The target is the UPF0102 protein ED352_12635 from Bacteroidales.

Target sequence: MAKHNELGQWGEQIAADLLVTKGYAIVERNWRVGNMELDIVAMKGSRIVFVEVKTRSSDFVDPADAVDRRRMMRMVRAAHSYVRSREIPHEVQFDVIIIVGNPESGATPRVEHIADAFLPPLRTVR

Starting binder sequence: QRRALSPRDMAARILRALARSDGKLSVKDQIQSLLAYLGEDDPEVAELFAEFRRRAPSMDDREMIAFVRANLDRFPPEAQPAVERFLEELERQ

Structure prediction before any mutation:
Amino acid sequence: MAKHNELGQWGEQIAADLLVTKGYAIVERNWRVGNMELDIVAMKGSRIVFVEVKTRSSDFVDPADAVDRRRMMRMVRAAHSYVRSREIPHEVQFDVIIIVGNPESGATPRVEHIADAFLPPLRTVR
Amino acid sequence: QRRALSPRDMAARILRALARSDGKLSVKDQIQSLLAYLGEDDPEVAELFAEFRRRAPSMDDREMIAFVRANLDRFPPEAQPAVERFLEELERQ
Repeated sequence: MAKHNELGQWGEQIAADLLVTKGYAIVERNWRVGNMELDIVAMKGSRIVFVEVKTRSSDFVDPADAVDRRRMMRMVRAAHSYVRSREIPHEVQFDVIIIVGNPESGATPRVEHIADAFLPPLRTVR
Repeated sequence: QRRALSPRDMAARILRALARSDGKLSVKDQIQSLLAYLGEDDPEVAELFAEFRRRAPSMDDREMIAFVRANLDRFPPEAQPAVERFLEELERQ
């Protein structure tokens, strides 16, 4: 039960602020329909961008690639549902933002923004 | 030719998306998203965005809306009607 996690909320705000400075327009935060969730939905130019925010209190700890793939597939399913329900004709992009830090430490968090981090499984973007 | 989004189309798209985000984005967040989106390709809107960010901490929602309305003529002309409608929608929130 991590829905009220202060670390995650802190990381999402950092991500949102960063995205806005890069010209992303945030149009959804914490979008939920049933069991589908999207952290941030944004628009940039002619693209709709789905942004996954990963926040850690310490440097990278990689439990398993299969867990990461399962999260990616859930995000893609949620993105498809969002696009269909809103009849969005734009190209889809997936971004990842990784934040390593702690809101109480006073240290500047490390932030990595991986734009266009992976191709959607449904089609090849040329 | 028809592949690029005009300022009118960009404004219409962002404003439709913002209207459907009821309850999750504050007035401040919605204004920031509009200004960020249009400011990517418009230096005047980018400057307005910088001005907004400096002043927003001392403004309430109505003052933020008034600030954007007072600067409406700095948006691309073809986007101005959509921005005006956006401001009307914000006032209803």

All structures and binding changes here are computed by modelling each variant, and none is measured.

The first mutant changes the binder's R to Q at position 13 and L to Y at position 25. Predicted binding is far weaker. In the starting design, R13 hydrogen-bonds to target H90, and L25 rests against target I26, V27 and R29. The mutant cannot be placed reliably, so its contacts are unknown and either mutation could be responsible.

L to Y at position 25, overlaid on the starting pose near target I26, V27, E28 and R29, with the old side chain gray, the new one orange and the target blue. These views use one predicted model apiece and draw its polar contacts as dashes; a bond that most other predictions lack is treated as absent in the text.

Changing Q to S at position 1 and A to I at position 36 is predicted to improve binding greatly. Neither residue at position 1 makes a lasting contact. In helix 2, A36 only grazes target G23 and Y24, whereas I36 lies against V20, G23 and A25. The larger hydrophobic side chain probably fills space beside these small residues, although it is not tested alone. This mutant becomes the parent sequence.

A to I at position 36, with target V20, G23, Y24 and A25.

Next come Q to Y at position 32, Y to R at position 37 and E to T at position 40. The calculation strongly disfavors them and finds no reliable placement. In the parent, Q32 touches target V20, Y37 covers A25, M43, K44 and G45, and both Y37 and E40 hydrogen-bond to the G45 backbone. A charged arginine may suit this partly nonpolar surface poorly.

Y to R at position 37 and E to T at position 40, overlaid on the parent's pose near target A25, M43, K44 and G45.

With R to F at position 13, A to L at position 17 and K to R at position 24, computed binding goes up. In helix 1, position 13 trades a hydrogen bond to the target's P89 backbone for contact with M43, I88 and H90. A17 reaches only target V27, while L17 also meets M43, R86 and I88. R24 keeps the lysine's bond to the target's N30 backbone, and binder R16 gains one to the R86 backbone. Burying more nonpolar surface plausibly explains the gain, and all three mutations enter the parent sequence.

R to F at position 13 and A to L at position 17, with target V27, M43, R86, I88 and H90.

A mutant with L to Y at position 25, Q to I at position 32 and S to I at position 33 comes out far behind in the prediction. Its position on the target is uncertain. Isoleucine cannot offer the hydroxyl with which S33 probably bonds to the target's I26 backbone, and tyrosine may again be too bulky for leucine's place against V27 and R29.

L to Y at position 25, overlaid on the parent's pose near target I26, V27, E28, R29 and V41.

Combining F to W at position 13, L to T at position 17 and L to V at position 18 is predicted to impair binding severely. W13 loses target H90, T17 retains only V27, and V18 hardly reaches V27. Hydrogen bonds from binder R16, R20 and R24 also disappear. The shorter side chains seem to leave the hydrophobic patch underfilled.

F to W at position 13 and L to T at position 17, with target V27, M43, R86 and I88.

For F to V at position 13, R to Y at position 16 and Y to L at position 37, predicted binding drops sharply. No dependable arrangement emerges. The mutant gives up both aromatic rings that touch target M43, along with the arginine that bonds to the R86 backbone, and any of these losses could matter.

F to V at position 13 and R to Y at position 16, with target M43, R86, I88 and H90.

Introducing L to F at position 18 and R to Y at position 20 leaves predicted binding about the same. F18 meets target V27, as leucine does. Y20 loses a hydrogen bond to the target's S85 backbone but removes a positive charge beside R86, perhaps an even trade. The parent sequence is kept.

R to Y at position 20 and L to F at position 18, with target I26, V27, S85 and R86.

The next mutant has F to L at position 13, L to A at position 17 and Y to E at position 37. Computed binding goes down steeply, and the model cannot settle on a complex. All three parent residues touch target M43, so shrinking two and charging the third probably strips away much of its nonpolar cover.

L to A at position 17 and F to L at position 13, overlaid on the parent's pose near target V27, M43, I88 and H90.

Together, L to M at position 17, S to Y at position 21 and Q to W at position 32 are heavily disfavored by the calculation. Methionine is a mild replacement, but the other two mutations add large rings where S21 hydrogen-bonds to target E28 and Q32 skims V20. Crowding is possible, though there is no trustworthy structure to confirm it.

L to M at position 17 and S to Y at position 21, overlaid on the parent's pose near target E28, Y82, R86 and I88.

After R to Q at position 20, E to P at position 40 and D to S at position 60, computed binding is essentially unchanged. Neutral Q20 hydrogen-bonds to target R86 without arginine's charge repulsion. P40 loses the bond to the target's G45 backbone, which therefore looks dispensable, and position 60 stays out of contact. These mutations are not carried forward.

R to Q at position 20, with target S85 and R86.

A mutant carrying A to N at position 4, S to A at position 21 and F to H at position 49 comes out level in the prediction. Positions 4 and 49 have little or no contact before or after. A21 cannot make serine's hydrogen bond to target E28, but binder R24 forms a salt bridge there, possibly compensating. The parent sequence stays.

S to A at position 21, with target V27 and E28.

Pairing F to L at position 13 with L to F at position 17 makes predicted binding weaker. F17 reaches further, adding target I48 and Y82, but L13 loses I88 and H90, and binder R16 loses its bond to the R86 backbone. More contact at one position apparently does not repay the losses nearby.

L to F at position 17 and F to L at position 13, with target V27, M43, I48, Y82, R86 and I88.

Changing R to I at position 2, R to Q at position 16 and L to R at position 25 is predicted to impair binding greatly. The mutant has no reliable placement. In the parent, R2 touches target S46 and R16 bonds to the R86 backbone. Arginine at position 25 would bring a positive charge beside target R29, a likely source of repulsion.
==
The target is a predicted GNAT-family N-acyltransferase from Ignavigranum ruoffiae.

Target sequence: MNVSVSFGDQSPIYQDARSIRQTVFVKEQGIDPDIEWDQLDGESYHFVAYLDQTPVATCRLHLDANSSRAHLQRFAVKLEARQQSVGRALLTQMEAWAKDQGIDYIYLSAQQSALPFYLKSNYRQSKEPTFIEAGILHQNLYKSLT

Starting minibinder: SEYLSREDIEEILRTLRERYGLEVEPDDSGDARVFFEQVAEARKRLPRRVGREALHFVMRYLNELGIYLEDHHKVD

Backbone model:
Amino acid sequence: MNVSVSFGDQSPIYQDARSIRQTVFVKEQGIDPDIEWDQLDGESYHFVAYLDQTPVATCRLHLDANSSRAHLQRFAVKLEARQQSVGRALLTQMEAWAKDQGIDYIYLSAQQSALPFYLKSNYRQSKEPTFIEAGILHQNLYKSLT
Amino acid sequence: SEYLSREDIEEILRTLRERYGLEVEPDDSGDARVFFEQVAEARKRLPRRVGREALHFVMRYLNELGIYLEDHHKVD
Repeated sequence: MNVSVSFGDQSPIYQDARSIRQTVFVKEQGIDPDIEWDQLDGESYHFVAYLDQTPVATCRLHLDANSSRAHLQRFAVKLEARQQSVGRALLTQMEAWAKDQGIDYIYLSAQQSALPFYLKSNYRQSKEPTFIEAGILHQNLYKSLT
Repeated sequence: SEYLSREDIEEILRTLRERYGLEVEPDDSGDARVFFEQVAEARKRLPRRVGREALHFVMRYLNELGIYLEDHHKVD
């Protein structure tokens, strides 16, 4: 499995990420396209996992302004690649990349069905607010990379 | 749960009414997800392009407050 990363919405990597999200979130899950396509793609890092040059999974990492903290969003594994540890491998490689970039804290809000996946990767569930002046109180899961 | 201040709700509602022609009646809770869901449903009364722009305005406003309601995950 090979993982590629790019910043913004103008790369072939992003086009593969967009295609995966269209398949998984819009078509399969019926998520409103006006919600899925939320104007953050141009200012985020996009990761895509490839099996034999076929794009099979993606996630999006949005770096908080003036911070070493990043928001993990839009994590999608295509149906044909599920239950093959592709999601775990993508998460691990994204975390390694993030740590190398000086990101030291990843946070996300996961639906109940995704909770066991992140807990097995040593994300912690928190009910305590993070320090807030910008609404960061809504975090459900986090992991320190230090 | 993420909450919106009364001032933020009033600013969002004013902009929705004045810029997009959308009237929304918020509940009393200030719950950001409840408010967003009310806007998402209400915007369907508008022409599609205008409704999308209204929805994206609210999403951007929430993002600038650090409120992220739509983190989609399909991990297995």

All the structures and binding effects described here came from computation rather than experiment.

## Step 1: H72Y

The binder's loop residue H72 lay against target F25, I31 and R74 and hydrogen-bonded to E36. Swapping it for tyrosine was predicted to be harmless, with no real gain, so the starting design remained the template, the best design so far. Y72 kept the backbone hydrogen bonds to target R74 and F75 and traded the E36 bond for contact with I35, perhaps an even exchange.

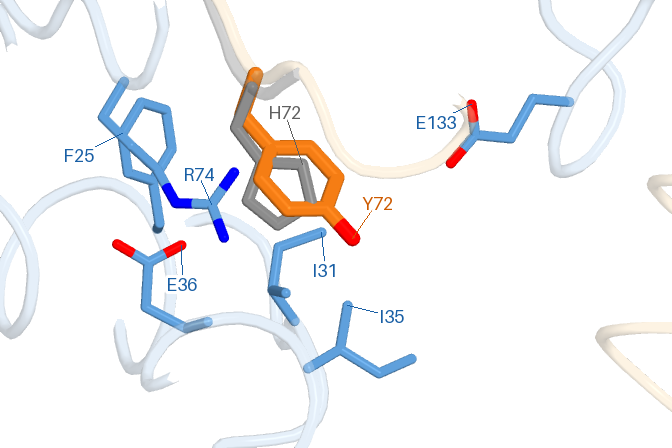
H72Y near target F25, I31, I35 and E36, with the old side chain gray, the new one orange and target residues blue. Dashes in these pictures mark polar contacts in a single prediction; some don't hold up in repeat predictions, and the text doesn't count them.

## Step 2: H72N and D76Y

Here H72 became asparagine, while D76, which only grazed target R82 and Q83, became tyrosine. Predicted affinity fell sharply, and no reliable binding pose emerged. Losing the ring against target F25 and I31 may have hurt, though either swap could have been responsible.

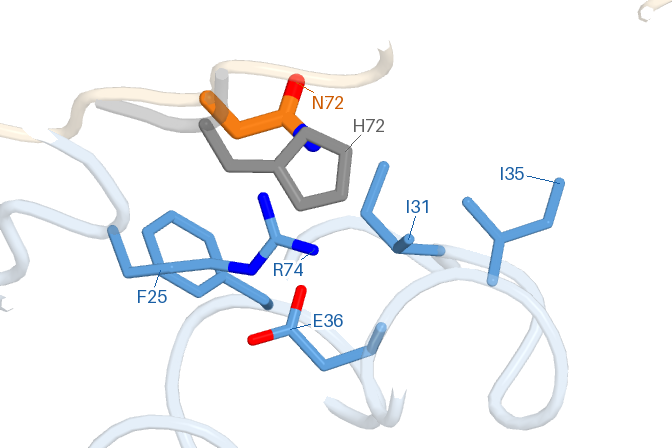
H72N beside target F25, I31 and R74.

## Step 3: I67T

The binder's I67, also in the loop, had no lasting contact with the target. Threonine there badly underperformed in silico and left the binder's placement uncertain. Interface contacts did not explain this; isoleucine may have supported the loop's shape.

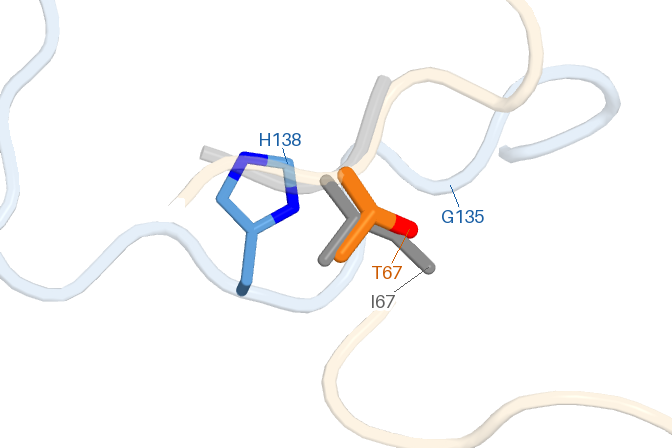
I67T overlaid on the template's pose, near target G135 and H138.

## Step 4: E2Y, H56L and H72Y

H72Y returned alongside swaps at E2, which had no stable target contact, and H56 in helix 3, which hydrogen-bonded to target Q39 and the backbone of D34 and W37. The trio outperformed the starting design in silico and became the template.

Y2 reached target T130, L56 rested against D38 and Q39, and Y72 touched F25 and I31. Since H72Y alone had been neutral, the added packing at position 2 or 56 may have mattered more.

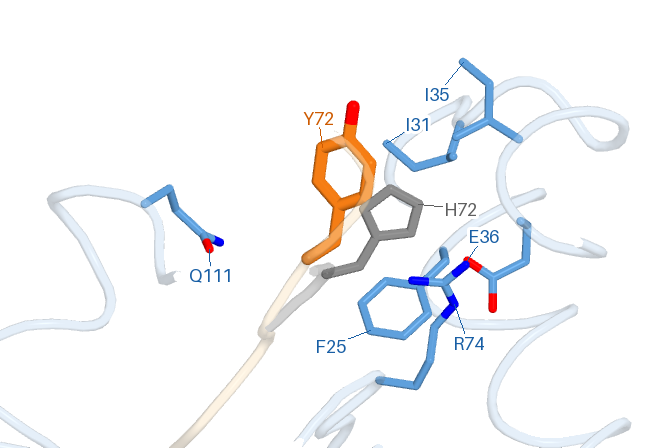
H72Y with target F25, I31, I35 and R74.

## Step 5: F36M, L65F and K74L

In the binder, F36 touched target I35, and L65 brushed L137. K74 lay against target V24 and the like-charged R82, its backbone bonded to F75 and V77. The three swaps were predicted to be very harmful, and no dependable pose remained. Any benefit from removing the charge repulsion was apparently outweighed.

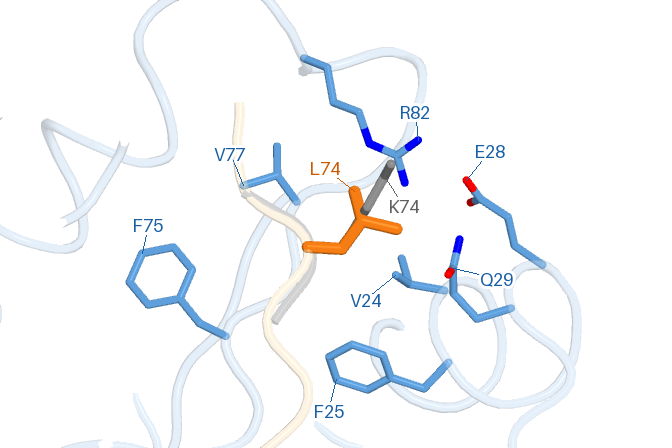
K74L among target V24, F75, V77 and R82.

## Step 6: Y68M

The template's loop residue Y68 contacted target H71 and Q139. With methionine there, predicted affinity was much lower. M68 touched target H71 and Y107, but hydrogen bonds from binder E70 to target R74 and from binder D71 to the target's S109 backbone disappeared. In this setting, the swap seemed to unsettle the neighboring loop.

> **PROBLEM**
Wherever a line contains the string "SEYLSREDIEEILRTLRERYGLEVEPDDSGDARVFFEQVAEARKRLPRRVGREALHFVMRYLNELGIYLEDHHKVD", copy that line from the data.

> **REPLY**
Starting minibinder: SEYLSREDIEEILRTLRERYGLEVEPDDSGDARVFFEQVAEARKRLPRRVGREALHFVMRYLNELGIYLEDHHKVD
Amino acid sequence: SEYLSREDIEEILRTLRERYGLEVEPDDSGDARVFFEQVAEARKRLPRRVGREALHFVMRYLNELGIYLEDHHKVD
Repeated sequence: SEYLSREDIEEILRTLRERYGLEVEPDDSGDARVFFEQVAEARKRLPRRVGREALHFVMRYLNELGIYLEDHHKVD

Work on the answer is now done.